Farallon Capital Management is eating up more of Nathan Tinker's Whitehaven stake, giving the former coal king a masterclass in deal-making.

Farallon Capital Management knows a thing or two about buying low and selling high. The San Francisco-based hedge fund run by former Goldman Sachs corporate finance executive Andrew Spokes has boosted its stake in Whitehaven Coal to 16.62 per cent. Farallon has done so by buying shares from the once lauded now distressed dealmaker Nathan Tinkler who had a 19.4 per cent stake in Whitehaven at the beginning of 2013.

Farallon, a former financier to Tinkler, has now at least half of its former client’s stake in Whitehaven. Whitehaven shares have dropped 53 per cent in the last 12 months. Yesterday the stock fell 4 cents, or 1.9 per cent, to $2.11 and is trading at 0.65 on a price-to-book basis, according to Bloomberg data.

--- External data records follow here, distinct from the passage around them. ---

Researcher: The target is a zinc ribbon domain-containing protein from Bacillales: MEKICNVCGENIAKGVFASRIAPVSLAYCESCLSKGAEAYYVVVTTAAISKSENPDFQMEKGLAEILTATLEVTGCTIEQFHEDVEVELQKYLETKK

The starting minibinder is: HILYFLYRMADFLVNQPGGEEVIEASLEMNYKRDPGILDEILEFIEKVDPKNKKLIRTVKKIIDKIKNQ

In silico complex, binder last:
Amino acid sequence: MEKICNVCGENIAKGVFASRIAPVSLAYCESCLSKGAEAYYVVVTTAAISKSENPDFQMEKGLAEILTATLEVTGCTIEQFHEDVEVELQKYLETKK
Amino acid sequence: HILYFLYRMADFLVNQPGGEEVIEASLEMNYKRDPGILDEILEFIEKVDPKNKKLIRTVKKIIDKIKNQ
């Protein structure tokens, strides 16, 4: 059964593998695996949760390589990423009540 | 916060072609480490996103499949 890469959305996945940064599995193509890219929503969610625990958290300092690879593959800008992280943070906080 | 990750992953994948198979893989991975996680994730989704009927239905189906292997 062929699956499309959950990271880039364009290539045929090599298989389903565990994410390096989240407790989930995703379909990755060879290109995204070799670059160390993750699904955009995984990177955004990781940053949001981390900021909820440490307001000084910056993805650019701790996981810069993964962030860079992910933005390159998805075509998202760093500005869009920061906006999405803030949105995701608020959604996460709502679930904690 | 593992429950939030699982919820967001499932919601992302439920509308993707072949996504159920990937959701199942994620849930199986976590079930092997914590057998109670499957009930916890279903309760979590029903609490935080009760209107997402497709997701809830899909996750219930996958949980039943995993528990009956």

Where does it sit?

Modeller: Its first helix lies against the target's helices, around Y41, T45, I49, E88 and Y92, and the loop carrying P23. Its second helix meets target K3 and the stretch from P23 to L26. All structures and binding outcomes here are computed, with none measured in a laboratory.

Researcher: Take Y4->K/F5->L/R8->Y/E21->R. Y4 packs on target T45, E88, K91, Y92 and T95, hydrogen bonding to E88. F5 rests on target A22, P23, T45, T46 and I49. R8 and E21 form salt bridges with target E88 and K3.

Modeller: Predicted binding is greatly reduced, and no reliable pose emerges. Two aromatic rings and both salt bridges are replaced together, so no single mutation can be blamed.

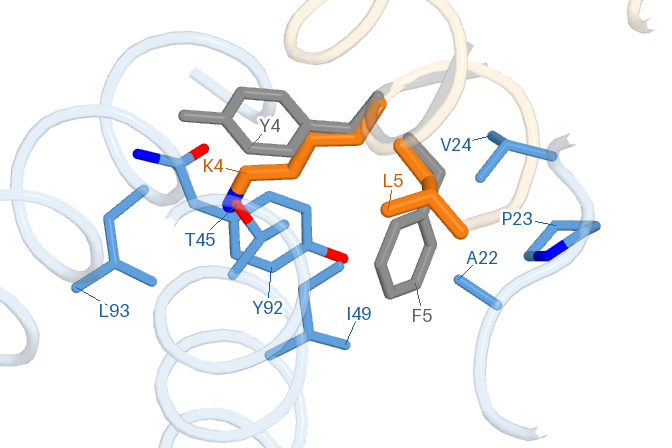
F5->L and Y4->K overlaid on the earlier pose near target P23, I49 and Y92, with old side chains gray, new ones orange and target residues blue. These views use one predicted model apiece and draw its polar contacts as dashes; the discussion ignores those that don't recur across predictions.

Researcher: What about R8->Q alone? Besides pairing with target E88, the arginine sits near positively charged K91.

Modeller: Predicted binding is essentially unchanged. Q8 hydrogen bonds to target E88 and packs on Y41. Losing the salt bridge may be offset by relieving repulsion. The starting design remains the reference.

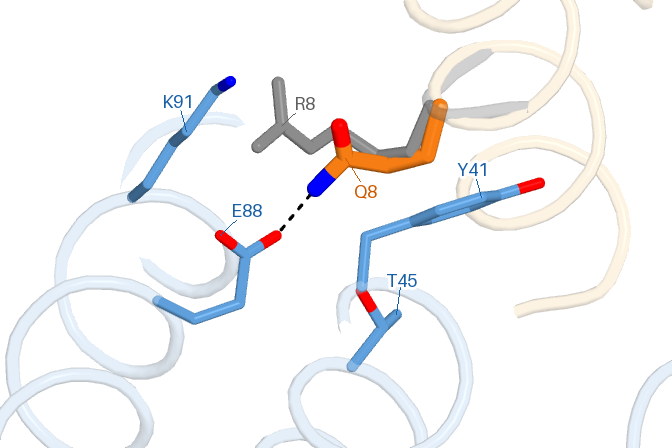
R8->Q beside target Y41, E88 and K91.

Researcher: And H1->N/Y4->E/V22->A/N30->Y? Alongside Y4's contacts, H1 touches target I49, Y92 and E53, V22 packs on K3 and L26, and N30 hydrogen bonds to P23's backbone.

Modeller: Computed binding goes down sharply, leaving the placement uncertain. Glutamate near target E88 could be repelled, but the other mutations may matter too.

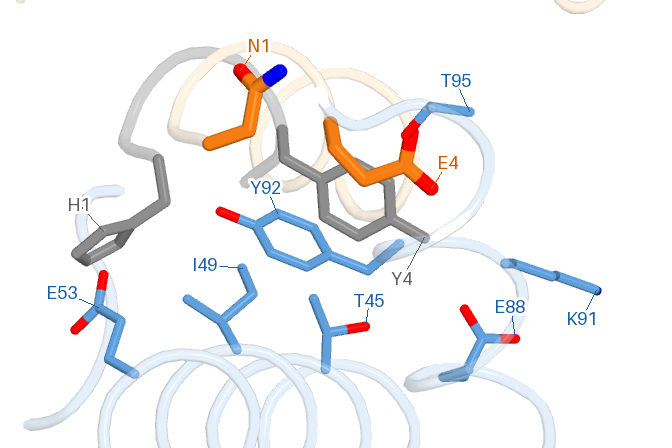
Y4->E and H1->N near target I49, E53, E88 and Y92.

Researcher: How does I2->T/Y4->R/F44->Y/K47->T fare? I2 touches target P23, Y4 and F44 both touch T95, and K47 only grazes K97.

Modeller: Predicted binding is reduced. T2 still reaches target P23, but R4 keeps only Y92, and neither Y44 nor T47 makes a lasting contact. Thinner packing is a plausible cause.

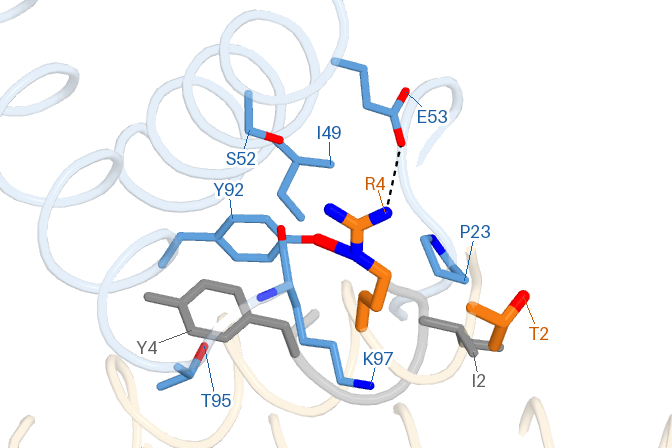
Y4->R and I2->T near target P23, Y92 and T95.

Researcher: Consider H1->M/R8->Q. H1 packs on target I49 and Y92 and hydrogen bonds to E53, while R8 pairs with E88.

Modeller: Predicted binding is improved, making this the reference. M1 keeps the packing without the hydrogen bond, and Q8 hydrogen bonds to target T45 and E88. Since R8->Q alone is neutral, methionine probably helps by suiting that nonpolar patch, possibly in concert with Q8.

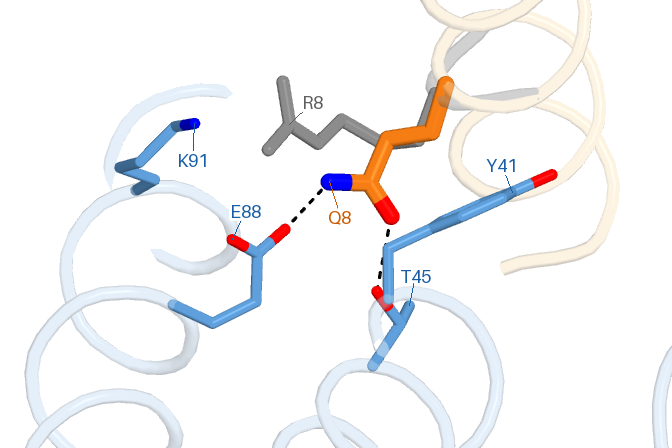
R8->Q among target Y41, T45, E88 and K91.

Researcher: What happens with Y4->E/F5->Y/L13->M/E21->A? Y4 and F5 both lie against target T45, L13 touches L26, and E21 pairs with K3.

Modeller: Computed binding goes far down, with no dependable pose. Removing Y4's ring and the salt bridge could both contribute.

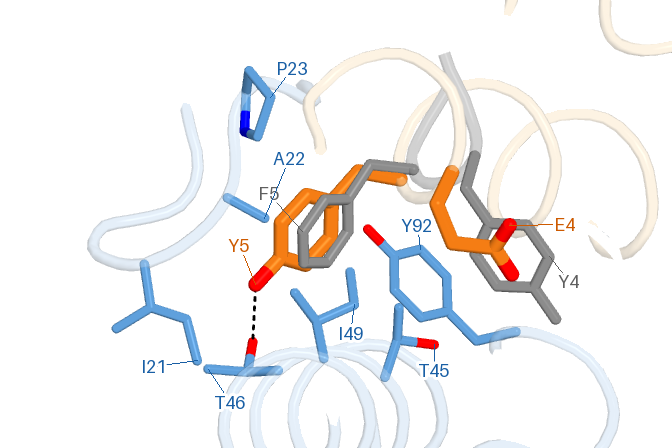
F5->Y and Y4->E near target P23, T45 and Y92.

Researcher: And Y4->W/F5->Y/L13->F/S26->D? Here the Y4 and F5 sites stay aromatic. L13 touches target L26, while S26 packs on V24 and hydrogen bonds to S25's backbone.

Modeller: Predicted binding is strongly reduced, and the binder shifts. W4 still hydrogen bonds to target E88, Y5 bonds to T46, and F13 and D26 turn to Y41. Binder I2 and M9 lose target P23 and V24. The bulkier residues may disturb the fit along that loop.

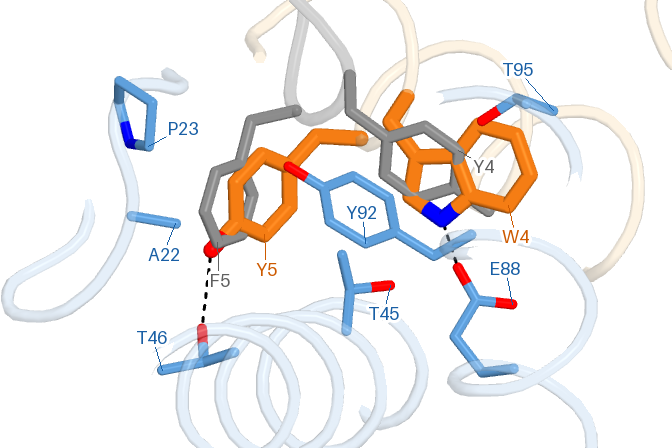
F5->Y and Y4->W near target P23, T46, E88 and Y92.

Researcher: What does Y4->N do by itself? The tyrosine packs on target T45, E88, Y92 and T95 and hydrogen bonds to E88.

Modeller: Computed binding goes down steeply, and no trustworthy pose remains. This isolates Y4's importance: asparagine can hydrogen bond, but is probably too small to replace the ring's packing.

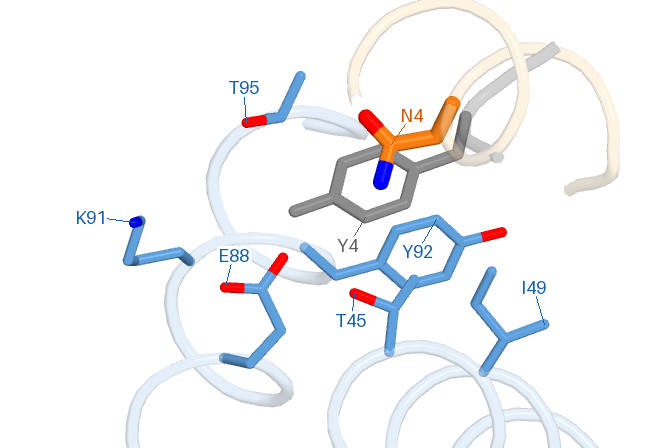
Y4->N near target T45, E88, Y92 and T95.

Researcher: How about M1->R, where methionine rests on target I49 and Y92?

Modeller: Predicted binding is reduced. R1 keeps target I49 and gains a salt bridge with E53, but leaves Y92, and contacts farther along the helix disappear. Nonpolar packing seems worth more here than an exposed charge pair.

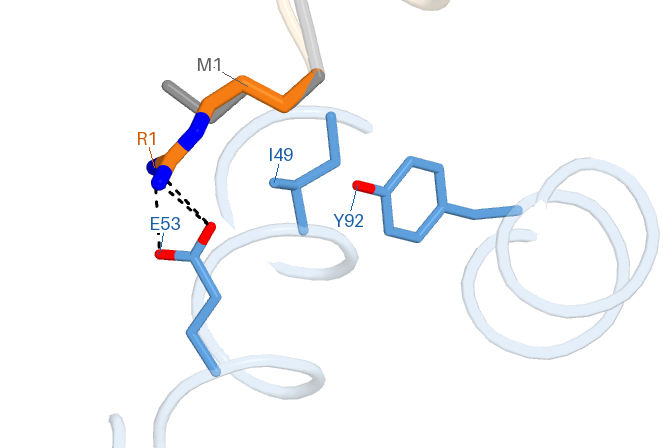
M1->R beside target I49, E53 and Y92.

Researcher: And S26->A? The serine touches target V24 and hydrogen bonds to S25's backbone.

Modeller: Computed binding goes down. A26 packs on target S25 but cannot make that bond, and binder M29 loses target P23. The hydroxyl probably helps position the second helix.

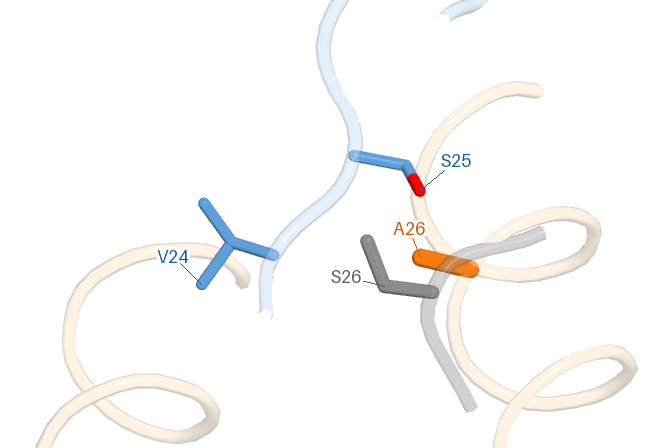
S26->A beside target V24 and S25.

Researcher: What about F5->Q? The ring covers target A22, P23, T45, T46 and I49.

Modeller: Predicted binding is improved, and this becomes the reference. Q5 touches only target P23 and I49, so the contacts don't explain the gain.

“Farallon believes the current market price of Whitehaven shares does not reflect the value of the company,” said the hedge fund in a statement. “Farallon looks forward to growth in shareholder value over time.”

In 2012 power station coal at the port of Newcastle suffered its steepest annual decline in seven years, falling 19 per cent. That spelt the end of Tinkler's audacious $5.20 a share bid for Whitehaven in July. Tinkler’s financiers included, in addition to Farallon, Credit Suisse and the Kuok Group. They refused to back the Inverell-born Tinkler’s $5.3 billion takeover of Whitehaven.

Power station coal destined for Newcastle has recovered from its 52-week low of $78.05 a metric ton on October 19. Its mid price is now $82.95 a metric ton, according to Bloomberg data. Analysts earlier this year had predicted the coal will average $98.51 a metric ton, according to Bloomberg.

Whitehaven is often talked about as having one of the best coal producing profiles of any such company in Australia. It currently has four mines and a fifth is expected to start production later this year. Whitehaven has enough port and rail capacity to nearly double output to 9 million metric tons in the 12 months ending June 30.

In January Whitehaven was trading at 1.01 times book value, according to Bloomberg. In 2011 it was trading at 2.77. Whatever the immediate prospects of China’s economy and its demand for coal or the increasing concern the burning of coal has on the environment, Farallon has judiciously built its stake to the point where it may very well reap large rewards.